Небо, полное звезд, ярких, как электрические лампы, и таких близких, что кажется, протяни руку – и дотронешься, – это небо тоже не давало ему покоя.
– Зачем я здесь?
– Чтобы поговорить.
– А может, я не хочу с тобой разговаривать. У меня есть выбор?
– Ну конечно, у тебя есть выбор. Можешь заткнуть уши и насвистывать «Дикси»[13]. А лучше послушай, что я тебе скажу.
– Что-то я не помню, чтобы ты хоть раз принес хорошие новости.
– Давай пройдемся, Гилфорд.
– Ты слишком много ходишь.
– На ходу мне лучше думается, – сказал солдат.
Как и четверть века назад в сгоревшем Лондоне, Гилфорд сейчас испытывал какое-то неестественное спокойствие. А следовало бы испытывать ужас. Все очень плохо – хуже, чем плохо, подсказывала проснувшаяся память. Может, это солдат навел эмоциональную амнезию, чтобы Гилфорд не впал в панику?
Впасть в панику очень легко. Возможно, это было бы даже правильно.
– Сюда, – сказал солдат.
Гилфорд пошел вместе с ним по тропке, тянувшейся за домом, между кустами и корявыми деревьями.
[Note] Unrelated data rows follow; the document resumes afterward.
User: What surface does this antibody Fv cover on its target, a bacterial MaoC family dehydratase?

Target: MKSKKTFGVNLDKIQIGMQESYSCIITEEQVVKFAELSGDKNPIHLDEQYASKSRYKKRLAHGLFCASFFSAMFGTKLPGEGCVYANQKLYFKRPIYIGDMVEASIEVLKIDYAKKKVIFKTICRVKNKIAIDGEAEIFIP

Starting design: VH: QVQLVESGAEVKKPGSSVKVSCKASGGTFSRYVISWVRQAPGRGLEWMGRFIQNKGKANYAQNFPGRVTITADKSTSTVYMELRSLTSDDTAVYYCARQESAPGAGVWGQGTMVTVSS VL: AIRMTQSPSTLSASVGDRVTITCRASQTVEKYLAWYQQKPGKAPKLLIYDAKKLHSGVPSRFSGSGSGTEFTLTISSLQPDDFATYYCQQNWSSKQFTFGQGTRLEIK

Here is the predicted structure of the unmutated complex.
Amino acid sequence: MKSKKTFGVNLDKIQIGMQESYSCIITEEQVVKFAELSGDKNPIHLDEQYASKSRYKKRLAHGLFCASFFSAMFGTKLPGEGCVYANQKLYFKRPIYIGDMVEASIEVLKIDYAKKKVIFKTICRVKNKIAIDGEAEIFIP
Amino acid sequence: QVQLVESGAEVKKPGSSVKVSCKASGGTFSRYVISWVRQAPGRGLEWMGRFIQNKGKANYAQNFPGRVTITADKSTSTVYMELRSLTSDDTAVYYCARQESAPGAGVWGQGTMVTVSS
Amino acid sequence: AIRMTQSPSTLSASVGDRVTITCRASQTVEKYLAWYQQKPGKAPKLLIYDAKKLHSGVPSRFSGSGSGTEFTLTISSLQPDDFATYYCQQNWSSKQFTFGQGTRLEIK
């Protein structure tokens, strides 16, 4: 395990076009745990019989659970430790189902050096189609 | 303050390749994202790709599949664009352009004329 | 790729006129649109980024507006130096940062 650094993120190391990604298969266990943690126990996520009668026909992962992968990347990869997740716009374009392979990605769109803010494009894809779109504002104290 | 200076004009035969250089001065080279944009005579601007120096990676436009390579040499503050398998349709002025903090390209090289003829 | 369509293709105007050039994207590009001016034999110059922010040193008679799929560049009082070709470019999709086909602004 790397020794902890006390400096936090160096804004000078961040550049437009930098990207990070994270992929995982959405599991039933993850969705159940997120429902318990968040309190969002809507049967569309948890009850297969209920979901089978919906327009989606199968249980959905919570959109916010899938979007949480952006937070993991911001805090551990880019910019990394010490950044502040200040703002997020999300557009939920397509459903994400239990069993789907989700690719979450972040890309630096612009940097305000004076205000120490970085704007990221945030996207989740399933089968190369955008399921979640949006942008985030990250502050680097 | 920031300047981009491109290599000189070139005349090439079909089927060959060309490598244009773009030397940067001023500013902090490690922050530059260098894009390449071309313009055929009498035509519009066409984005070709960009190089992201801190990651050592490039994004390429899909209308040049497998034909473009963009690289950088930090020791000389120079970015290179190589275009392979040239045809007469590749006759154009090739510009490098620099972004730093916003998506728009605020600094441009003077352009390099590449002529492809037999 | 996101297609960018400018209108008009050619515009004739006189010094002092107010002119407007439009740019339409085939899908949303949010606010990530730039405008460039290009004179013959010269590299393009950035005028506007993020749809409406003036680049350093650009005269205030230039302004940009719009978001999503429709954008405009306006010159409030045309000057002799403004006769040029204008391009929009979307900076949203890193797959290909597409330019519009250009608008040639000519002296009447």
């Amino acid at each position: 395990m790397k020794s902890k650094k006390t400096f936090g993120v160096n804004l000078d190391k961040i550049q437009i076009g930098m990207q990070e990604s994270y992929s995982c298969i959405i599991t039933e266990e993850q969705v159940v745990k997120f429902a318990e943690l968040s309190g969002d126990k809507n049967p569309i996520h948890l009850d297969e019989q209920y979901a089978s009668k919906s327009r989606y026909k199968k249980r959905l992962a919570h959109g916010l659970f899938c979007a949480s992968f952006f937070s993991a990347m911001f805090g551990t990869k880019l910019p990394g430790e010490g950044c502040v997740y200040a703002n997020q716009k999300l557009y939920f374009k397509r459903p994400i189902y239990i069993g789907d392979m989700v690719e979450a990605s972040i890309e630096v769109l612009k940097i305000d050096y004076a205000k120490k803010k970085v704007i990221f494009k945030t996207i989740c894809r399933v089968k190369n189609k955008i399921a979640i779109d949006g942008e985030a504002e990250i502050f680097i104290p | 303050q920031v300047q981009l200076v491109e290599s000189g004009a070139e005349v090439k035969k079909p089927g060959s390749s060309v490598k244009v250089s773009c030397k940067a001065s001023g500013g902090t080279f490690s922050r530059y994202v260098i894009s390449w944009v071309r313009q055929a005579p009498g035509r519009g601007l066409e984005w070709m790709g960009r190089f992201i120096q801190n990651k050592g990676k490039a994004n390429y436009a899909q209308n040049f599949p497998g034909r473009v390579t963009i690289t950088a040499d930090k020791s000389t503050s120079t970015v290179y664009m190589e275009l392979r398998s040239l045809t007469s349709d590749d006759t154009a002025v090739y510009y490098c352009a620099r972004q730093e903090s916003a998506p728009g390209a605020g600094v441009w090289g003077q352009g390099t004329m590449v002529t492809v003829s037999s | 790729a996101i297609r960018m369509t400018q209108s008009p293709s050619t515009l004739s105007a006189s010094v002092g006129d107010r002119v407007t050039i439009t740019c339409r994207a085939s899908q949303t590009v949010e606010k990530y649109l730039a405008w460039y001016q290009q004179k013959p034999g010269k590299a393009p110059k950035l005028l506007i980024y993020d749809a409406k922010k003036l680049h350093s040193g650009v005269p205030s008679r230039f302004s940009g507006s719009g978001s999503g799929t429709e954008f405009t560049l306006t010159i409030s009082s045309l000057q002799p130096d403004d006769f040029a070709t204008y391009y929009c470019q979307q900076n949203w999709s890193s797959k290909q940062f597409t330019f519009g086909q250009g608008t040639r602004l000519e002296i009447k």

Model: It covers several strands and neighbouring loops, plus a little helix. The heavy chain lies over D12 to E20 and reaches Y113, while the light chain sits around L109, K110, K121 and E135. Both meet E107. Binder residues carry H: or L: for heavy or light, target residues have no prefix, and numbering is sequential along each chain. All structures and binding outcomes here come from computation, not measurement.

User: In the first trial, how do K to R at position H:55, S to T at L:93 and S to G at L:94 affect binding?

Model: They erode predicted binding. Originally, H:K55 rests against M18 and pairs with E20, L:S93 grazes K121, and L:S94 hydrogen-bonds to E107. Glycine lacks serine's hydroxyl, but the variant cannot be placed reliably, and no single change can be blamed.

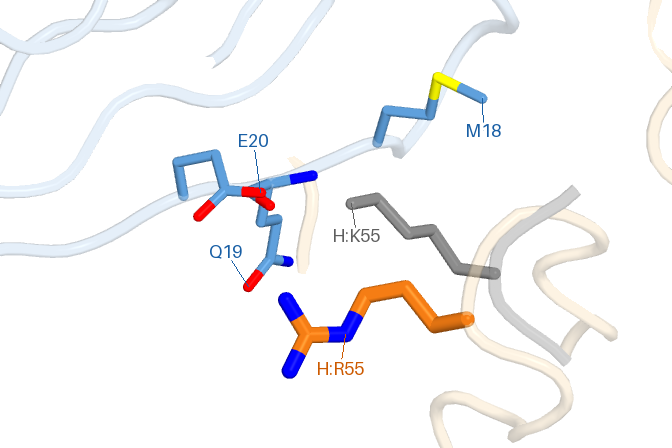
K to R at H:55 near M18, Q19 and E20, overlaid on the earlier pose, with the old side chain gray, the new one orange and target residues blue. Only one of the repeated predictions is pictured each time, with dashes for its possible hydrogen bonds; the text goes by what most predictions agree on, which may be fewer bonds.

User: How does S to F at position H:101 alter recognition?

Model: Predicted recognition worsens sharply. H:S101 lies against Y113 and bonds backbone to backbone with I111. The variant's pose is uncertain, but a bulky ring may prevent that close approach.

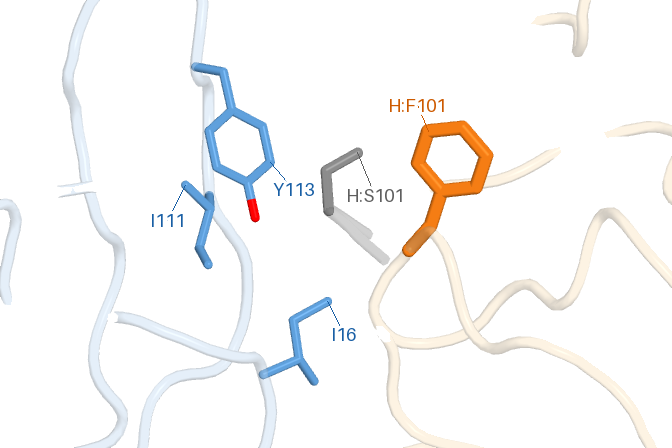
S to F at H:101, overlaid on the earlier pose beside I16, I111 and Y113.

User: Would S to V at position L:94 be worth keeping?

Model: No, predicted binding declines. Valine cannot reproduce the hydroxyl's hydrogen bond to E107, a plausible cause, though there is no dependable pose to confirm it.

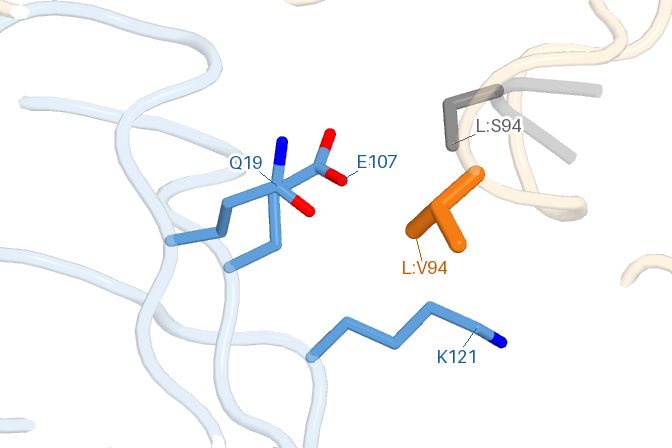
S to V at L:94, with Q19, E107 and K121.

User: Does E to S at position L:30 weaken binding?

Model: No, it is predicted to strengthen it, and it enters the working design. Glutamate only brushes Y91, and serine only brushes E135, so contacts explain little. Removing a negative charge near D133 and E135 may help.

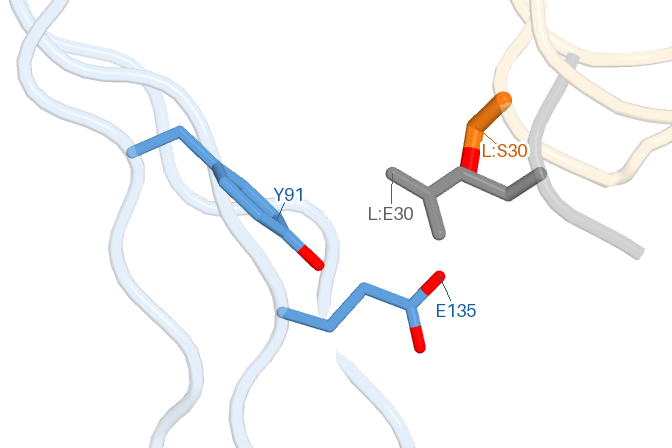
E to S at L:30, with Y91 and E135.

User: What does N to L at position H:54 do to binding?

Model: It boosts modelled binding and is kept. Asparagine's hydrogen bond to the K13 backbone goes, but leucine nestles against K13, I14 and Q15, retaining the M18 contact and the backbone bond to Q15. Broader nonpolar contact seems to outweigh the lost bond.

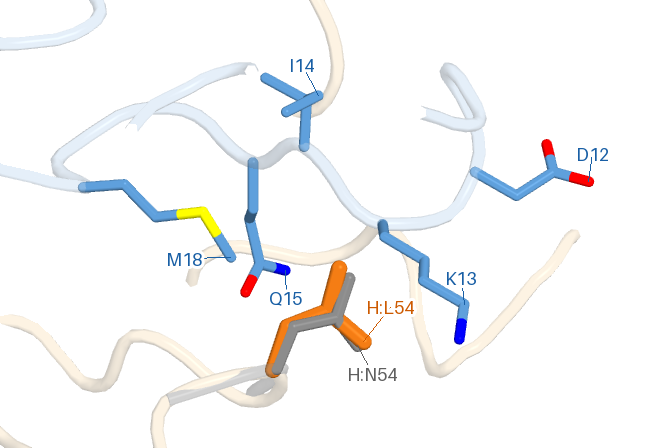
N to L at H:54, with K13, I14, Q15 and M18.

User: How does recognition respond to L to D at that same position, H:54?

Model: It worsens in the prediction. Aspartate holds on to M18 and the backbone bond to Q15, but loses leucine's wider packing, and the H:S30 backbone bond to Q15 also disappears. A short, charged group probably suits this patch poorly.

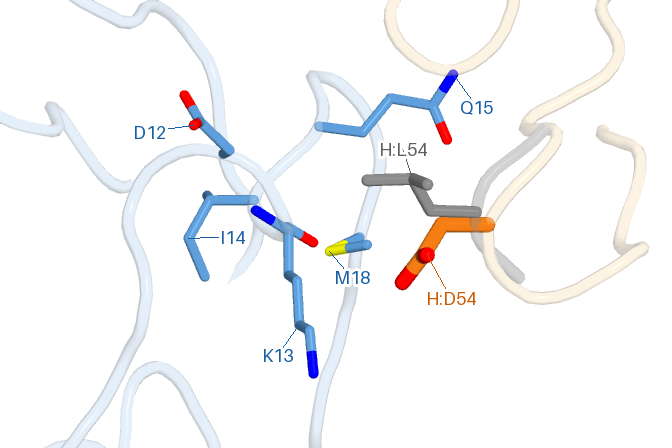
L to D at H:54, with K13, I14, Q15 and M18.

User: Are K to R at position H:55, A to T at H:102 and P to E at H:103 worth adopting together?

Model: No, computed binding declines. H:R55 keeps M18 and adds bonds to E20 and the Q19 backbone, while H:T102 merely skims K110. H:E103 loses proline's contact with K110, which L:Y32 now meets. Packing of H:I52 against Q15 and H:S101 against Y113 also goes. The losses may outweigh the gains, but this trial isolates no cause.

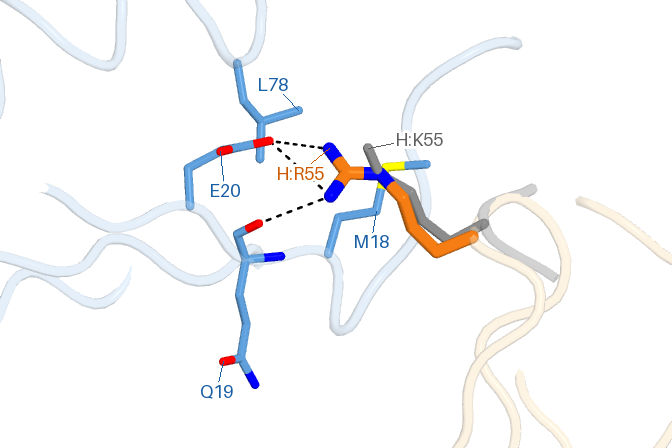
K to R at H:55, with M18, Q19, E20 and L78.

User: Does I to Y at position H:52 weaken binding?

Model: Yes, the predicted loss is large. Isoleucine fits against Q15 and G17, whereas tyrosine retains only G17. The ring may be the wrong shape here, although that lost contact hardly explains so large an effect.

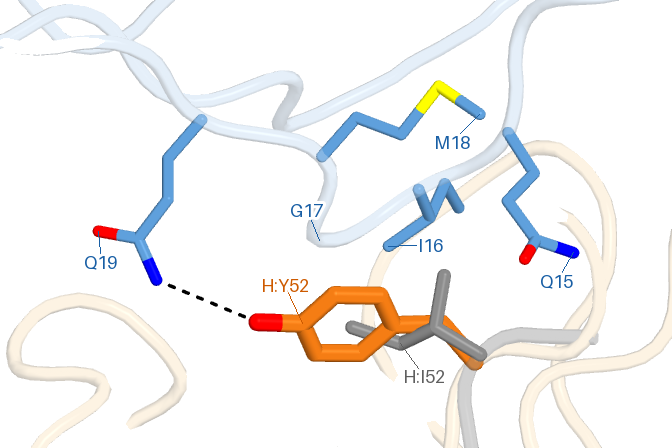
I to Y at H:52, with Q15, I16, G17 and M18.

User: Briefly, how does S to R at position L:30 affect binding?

Он оглянулся на дом, показавшийся ужасно маленьким и одиноким на заросшем травой мысу, и увидел вдали за ним зеркальную гладь океана, в которой отражались звезды.
– Я мертв? – спросил он.
– И да и нет, – проговорил солдат.
– Ты бы мог ответить не так расплывчато.
– Ну, это будет зависеть…
Несмотря на нечеловеческое спокойствие, у Гилфорда на дне души всколыхнулся страх.
– От чего зависеть…
– От везения. От решимости. От тебя.